Returning to confront the realities of my marriage, I began to understand that, as a couple, my husband and I weren't unassailable. If this other man had all these negative feelings that he was too afraid to express to his wife, or that she was too deaf to hear, might not my husband have his own storehouse of disappointments with me? Was I deaf? If I could be seduced and seducing, couldn't he? Couldn't his heart, almost against his will, alight on another? For the first time in decades, I felt separate from my husband in the way you feel separate from someone you don't take for granted: separate but equal—not enmeshed, not half of something.
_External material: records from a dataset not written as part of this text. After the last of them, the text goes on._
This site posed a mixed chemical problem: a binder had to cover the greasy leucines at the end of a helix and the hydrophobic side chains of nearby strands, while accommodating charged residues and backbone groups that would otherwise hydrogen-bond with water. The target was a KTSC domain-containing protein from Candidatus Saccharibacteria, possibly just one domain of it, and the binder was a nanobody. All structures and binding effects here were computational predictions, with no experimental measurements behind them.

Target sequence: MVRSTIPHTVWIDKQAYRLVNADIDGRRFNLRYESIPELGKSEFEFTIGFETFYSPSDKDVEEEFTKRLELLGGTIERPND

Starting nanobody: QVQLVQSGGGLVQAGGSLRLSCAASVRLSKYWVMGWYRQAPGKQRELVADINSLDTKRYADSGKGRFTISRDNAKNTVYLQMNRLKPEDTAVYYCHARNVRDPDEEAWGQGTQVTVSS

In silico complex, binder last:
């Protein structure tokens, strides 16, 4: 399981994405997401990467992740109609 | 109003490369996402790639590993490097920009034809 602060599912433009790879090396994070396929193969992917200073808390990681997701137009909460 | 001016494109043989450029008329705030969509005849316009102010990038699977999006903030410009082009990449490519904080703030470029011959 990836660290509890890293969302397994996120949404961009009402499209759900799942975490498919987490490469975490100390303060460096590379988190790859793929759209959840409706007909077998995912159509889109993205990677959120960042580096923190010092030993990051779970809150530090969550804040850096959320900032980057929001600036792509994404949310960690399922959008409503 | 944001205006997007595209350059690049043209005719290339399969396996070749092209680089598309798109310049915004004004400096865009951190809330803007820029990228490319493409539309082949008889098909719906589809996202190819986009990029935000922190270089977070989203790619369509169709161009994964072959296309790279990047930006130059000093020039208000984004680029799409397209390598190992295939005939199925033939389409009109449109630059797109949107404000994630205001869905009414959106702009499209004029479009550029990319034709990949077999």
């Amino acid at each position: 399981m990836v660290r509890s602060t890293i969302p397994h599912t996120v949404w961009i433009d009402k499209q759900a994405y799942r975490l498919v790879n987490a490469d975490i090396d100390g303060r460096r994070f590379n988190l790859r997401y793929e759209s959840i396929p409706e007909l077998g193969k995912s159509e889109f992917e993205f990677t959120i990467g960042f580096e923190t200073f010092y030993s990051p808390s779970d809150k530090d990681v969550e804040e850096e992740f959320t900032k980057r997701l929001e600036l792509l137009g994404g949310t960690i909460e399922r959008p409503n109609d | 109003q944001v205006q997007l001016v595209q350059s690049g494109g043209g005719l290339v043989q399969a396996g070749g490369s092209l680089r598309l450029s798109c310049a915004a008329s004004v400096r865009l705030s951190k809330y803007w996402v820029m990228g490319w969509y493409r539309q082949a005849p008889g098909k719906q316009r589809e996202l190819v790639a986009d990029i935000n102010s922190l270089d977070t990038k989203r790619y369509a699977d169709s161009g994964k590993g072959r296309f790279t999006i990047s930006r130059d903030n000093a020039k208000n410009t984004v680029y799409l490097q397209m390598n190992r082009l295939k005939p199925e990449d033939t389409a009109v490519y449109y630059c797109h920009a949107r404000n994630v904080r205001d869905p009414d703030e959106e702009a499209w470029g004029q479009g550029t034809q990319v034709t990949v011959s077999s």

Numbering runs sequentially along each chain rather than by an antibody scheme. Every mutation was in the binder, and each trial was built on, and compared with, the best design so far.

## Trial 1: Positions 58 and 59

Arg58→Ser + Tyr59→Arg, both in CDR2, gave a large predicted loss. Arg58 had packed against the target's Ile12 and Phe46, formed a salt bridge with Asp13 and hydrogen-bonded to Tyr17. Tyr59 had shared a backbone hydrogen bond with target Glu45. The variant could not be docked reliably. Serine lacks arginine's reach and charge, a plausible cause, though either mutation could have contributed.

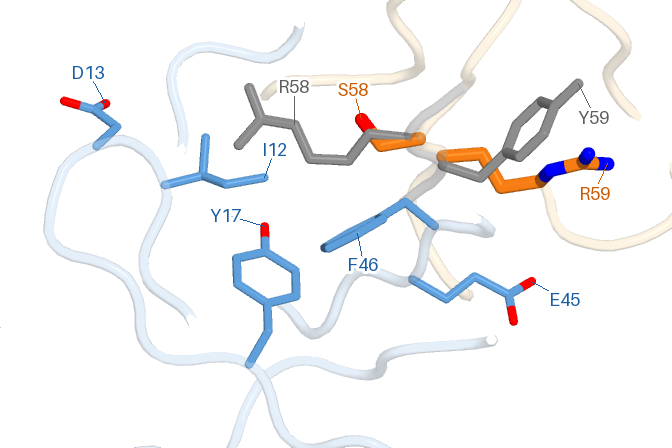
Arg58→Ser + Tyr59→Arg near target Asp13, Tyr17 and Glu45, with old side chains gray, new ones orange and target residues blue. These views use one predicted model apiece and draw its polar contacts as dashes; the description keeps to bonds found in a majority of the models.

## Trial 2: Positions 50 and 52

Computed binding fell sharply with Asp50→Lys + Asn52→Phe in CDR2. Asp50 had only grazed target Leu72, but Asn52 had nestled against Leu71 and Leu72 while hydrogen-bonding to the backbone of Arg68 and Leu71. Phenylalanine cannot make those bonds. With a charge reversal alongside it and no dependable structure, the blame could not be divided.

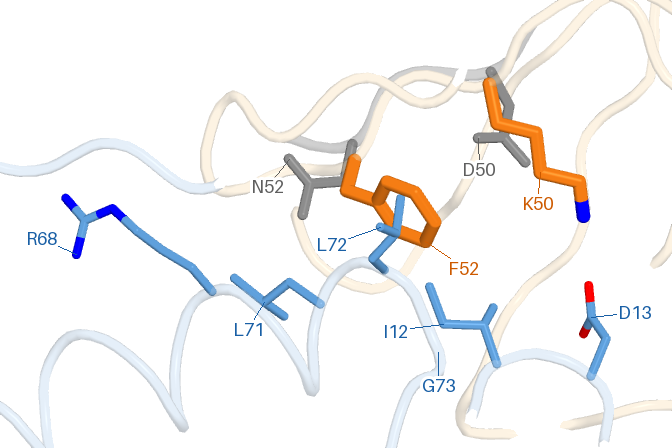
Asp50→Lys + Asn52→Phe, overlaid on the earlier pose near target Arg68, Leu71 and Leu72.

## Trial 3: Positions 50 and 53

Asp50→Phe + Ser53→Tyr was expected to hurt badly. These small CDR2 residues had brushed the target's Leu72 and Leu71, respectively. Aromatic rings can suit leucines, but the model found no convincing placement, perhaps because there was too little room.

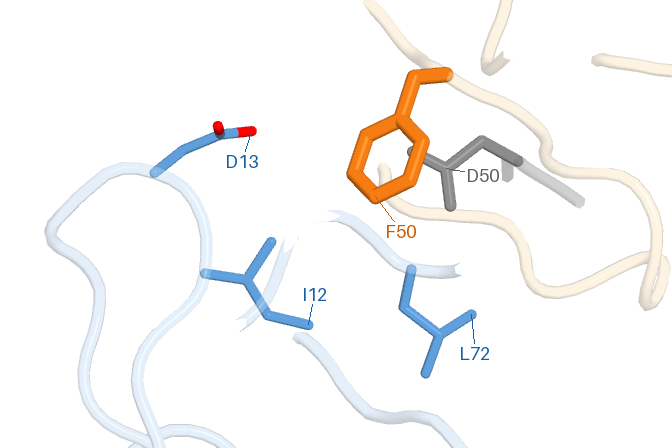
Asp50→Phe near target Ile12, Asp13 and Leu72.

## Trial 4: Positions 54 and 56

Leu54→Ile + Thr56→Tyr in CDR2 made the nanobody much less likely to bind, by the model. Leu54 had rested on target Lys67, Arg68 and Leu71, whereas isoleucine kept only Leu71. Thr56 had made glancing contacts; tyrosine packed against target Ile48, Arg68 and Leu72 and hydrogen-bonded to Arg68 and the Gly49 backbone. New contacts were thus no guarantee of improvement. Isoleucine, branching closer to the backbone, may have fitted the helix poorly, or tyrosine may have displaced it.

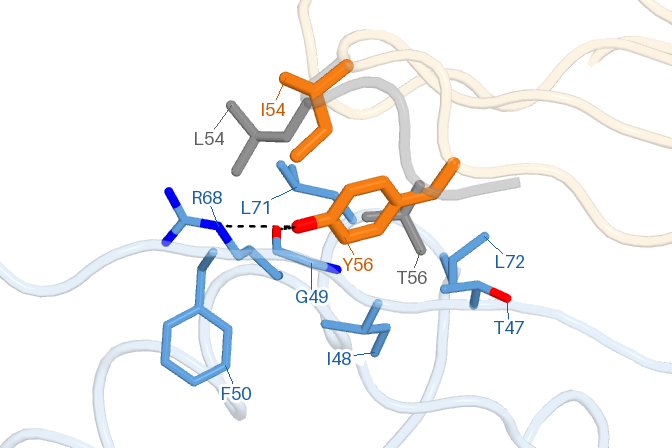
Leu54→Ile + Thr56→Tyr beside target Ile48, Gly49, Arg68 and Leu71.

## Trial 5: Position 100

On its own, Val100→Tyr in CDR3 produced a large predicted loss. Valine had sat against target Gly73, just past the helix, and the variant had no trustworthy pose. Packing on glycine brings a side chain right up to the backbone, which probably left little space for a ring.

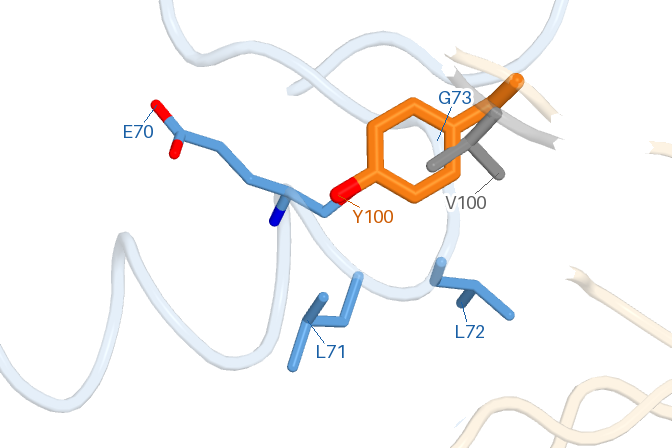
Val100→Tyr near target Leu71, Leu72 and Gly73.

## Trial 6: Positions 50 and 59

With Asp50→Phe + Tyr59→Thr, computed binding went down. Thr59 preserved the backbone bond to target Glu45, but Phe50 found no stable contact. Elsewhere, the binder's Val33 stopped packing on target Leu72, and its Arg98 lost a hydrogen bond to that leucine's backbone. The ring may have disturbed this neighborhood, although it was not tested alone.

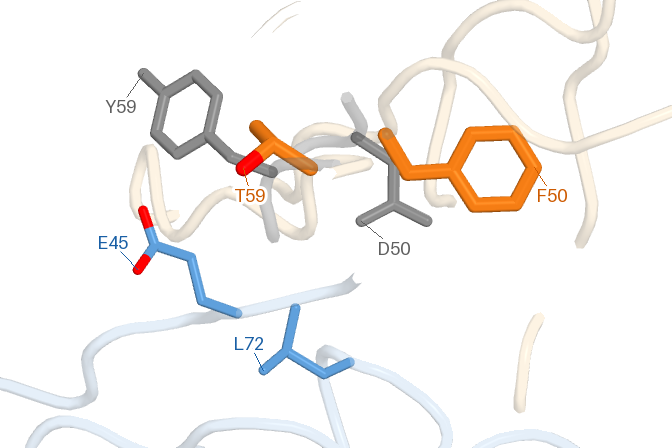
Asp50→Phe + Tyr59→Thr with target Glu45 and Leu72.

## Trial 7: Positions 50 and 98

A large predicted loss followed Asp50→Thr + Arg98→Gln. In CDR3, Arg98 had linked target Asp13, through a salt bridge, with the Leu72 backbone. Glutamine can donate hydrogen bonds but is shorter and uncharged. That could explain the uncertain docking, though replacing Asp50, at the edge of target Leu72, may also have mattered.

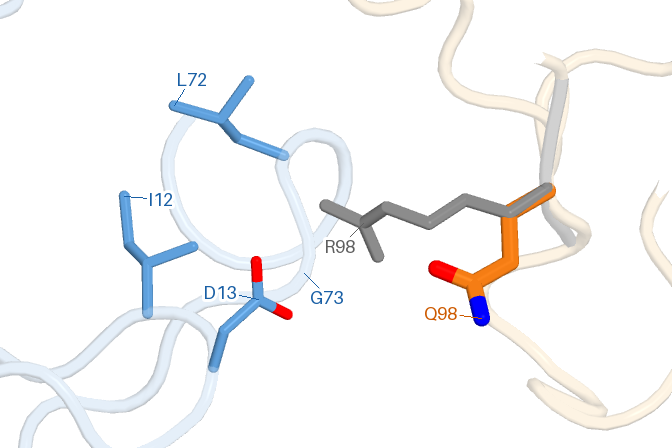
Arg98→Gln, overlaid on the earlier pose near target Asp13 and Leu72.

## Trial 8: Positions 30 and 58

For the first time in many years, I saw him as unfamiliar; as someone I didn't fully know.
I didn't mean to take what mon chéri said seriously, and for any number of reasons I wouldn't recommend having an affair as a way of enlivening a long-standing marriage. I have some friends and psychotherapy clients who are resigned to staying in marriages for myriad reasons while feeling that their hearts are elsewhere, and others for whom an affair, even one that transpired years ago, defines their current relationship—one partner perpetually blaming, one perpetually doing penance. Clearly, having affairs is like playing with fire, and good people get burned.
But in the best of all possible outcomes for an affair, the parts of me that were reawakened or newly constructed remained with me after it ended. The affair gave me what good, extended therapy does: a broader definition of myself—the ability to inhabit my life as an active player, while surrendering the fantasy that someone else or something else would make me happy. I was indelibly changed, and so was my marriage.
As my view of myself expanded, so did my view of my husband. It was as if walking backward away from him, I finally got enough distance to see him whole. What I saw I deeply loved, wanted, and, maybe for the first time, consciously chose. New doors of possibilities opened. Of course, I had to disobey his don't-tell-me-about-it request in writing this, but given the fact that mon mari is French and emotionally secure or, as the French say, "good in his own skin," I know what he'll say: C'est la vie.